Reproduction of part of the material below, pictures omitted: copy exactly, and only, the lines starting with the one with "Gln66Glu with target Glu46, Asn47 and Leu49." and going on through the one with "Bearing Ser11Asn/Phe21Leu, the".

» **Material to process**:
%%
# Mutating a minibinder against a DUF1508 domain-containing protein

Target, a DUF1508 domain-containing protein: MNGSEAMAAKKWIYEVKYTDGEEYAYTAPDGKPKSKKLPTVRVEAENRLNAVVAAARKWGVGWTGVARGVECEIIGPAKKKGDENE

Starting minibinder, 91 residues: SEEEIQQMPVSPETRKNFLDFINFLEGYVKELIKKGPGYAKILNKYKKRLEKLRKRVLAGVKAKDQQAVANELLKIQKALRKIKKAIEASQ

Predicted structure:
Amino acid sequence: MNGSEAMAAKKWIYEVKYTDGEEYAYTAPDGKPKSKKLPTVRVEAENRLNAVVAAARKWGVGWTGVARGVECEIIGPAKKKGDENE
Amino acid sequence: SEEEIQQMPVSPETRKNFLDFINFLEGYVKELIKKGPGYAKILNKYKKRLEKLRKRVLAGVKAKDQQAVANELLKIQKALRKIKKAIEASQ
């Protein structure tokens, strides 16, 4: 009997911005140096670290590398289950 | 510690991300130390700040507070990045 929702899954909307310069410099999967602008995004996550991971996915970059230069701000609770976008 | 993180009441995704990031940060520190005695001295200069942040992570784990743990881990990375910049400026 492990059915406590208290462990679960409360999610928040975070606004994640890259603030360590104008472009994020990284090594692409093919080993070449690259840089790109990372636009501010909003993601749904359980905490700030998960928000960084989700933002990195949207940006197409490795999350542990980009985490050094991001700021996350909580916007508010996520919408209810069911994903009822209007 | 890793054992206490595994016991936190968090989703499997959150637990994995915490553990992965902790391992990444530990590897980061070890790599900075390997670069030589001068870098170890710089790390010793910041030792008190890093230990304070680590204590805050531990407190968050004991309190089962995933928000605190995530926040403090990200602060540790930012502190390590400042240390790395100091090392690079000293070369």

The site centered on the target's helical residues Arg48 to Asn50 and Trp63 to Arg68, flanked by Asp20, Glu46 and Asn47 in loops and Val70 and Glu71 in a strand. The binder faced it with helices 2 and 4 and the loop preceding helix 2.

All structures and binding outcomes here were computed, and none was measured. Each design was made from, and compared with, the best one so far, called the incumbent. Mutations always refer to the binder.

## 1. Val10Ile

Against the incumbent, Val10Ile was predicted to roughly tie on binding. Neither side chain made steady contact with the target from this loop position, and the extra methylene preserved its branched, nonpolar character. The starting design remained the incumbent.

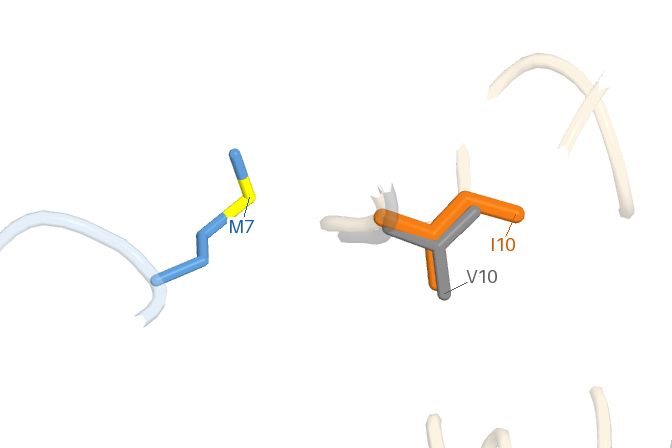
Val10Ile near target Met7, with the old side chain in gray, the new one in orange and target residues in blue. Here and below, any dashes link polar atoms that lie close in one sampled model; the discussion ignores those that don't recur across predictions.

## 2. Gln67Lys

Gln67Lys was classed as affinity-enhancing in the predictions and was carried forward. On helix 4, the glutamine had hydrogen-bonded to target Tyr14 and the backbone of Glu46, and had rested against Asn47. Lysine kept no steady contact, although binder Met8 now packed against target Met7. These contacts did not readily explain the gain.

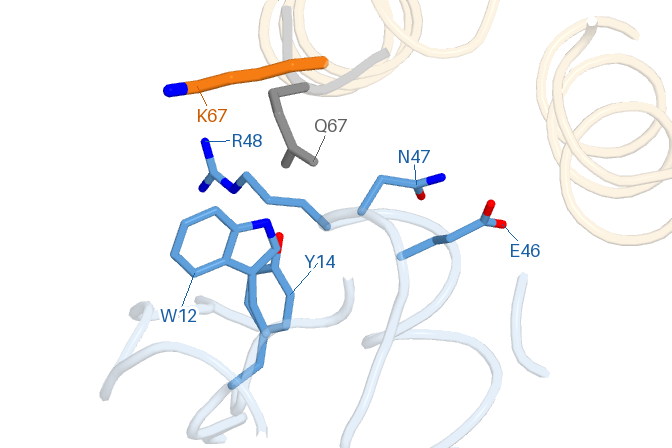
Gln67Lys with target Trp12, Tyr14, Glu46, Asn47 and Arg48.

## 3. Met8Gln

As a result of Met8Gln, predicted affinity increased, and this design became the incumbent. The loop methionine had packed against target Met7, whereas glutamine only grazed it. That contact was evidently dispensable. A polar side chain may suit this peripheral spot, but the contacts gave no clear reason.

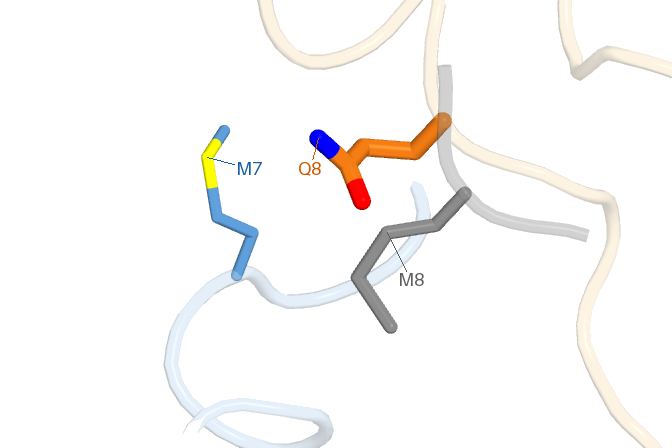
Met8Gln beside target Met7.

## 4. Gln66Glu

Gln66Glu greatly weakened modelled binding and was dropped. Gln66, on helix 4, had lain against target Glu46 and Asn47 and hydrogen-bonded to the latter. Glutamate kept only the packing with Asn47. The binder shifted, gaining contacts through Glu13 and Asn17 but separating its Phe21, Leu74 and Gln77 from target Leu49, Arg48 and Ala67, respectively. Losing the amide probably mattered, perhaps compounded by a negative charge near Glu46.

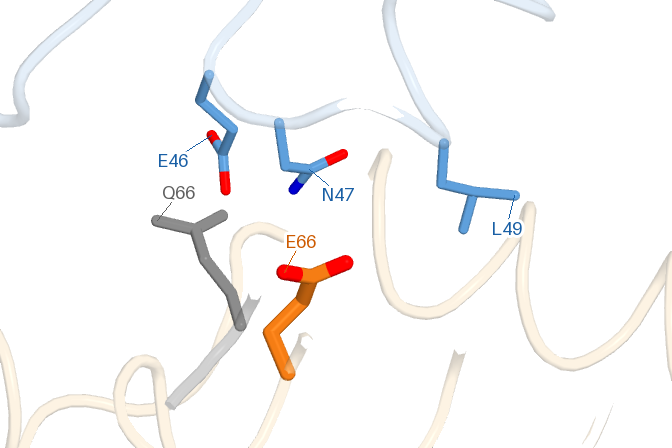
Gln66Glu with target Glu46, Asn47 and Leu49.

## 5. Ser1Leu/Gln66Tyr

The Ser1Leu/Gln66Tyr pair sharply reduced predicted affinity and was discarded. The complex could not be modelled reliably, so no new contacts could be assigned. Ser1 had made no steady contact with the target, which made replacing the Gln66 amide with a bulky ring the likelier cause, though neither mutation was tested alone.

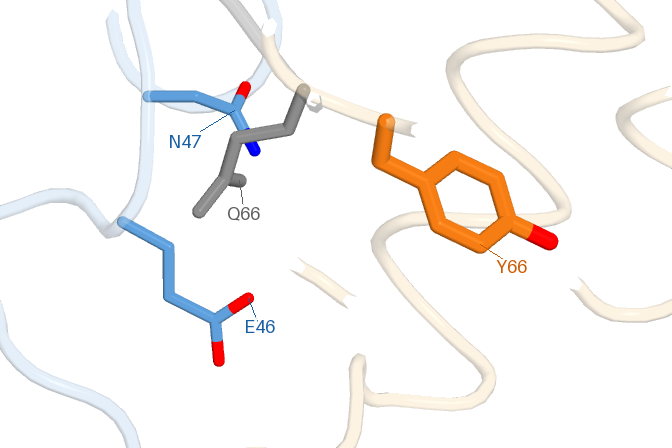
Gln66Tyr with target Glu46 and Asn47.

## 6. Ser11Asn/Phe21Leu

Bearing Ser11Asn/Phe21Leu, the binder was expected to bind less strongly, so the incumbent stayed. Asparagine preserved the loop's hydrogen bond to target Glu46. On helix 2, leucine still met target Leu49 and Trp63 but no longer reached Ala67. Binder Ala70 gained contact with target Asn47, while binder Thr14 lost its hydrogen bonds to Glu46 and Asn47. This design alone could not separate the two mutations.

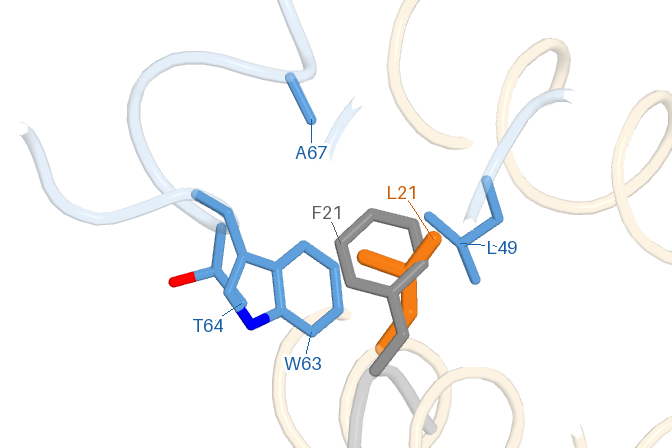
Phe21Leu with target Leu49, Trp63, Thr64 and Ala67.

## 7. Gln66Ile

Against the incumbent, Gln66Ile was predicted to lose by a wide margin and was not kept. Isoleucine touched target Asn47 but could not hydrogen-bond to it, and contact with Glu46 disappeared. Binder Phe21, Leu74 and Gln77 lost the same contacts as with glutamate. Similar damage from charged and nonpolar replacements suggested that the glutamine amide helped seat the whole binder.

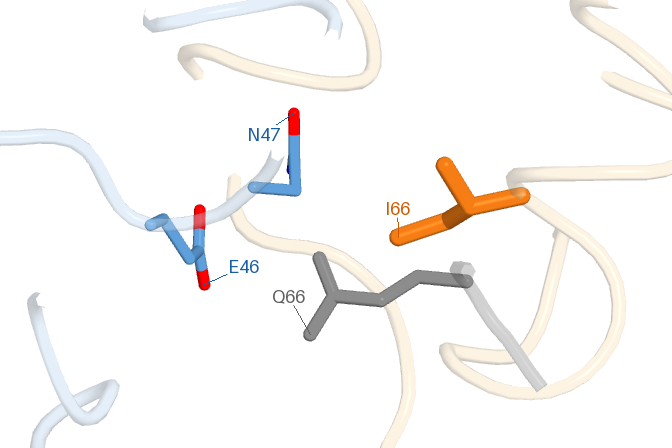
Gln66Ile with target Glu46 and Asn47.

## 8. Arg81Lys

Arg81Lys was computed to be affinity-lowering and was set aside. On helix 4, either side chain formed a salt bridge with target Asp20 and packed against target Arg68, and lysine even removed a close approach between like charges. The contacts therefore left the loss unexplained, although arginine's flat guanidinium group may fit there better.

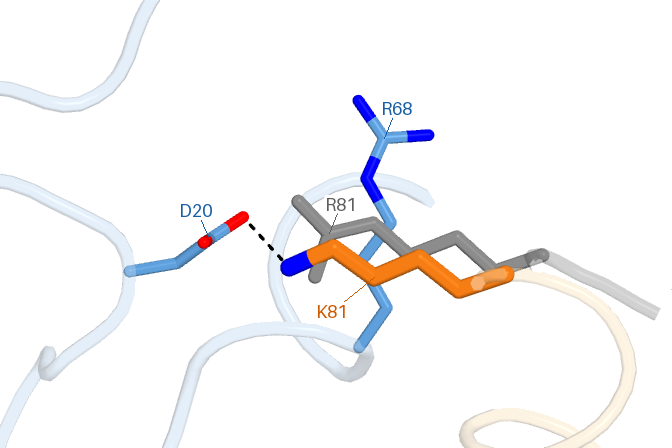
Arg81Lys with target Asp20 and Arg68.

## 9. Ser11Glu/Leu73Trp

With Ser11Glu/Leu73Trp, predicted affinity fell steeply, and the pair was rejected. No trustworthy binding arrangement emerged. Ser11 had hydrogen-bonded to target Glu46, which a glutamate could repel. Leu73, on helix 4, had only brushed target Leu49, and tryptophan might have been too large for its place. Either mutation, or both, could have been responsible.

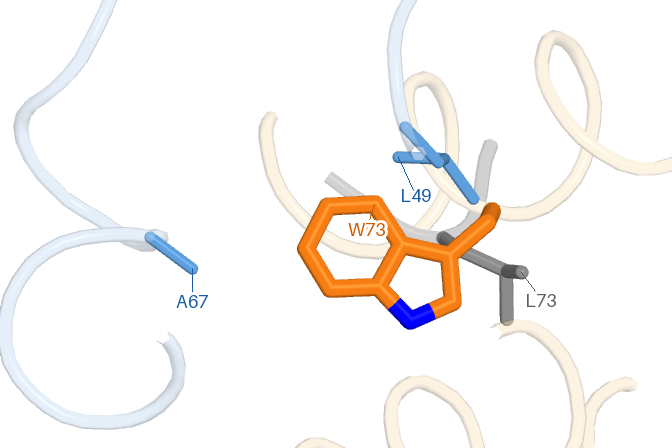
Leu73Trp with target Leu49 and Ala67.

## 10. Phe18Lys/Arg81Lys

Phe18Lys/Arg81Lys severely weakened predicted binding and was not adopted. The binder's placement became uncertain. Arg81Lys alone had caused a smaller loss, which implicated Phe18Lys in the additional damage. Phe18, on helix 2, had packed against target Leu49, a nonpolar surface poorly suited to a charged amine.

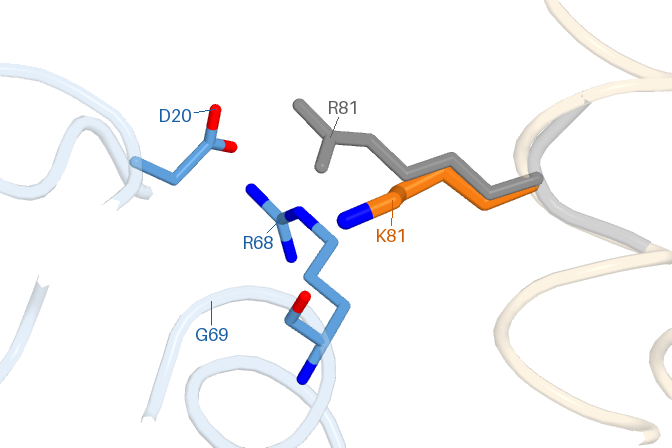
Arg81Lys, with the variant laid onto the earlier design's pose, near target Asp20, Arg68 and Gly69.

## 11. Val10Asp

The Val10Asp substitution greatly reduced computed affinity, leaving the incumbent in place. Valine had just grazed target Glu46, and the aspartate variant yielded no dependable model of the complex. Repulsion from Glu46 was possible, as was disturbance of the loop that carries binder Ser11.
%%
» **Solution to this problem**:
Gln66Glu with target Glu46, Asn47 and Leu49.

## 5. Ser1Leu/Gln66Tyr

The Ser1Leu/Gln66Tyr pair sharply reduced predicted affinity and was discarded. The complex could not be modelled reliably, so no new contacts could be assigned. Ser1 had made no steady contact with the target, which made replacing the Gln66 amide with a bulky ring the likelier cause, though neither mutation was tested alone.

Gln66Tyr with target Glu46 and Asn47.

## 6. Ser11Asn/Phe21Leu

Bearing Ser11Asn/Phe21Leu, the binder was expected to bind less strongly, so the incumbent stayed. Asparagine preserved the loop's hydrogen bond to target Glu46. On helix 2, leucine still met target Leu49 and Trp63 but no longer reached Ala67. Binder Ala70 gained contact with target Asn47, while binder Thr14 lost its hydrogen bonds to Glu46 and Asn47. This design alone could not separate the two mutations.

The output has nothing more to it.